Task: Look through the data below and show every line that includes "against".

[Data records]
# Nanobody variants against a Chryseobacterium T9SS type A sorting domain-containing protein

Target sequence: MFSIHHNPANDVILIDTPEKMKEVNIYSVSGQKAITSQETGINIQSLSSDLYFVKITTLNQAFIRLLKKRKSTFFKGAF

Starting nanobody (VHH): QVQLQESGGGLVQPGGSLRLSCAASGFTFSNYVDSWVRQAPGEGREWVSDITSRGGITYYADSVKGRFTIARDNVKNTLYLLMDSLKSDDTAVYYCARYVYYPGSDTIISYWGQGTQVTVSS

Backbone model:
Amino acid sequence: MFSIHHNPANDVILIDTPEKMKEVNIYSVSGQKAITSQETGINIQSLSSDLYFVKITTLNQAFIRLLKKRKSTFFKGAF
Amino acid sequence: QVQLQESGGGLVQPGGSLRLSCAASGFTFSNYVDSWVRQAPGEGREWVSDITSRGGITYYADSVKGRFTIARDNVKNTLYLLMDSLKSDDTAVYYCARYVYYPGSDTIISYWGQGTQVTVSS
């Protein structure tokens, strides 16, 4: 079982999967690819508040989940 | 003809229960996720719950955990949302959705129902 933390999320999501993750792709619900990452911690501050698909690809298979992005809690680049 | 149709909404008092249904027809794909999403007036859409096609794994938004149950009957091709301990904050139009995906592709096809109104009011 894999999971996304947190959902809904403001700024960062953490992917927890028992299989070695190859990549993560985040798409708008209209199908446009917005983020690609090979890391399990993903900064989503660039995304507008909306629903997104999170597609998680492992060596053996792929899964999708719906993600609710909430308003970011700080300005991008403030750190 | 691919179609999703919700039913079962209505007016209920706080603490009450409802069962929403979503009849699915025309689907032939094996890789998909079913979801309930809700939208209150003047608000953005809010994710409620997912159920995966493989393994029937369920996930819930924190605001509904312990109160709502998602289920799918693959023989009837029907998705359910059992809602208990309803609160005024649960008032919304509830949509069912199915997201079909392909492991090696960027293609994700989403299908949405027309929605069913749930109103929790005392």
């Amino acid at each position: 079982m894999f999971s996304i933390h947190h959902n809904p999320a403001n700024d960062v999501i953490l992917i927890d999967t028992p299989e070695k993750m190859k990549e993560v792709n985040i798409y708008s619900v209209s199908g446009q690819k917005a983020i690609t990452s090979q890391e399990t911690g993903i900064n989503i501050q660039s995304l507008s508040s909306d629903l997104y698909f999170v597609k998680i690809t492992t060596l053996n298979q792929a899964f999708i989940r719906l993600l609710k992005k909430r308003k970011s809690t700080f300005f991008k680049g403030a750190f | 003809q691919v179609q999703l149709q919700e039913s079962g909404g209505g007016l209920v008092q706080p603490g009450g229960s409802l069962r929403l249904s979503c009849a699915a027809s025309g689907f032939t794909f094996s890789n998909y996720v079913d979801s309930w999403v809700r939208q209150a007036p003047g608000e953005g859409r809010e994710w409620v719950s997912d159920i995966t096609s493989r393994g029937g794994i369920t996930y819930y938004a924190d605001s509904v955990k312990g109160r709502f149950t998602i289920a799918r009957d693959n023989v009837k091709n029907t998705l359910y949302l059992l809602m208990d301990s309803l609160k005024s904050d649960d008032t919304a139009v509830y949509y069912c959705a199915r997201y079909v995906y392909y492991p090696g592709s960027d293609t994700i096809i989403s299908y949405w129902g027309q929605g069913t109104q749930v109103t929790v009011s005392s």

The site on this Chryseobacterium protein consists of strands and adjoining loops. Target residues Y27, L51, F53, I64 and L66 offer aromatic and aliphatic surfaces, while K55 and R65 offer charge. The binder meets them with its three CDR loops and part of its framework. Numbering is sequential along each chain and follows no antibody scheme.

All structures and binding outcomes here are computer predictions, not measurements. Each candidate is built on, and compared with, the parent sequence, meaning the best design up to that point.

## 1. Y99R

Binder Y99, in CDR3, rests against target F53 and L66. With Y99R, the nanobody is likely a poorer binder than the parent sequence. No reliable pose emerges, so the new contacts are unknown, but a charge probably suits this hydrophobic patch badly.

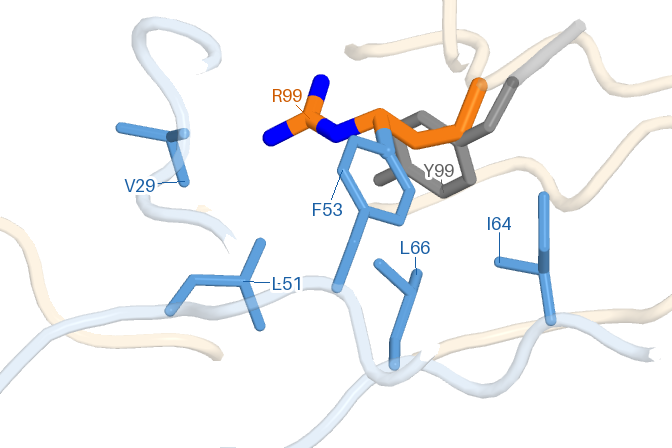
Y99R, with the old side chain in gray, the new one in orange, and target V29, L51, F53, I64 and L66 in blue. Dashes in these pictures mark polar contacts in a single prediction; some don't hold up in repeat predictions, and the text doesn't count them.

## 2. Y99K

Output of the exercise:
# Nanobody variants against a Chryseobacterium T9SS type A sorting domain-containing protein
Binder Y99, in CDR3, rests against target F53 and L66. With Y99R, the nanobody is likely a poorer binder than the parent sequence. No reliable pose emerges, so the new contacts are unknown, but a charge probably suits this hydrophobic patch badly.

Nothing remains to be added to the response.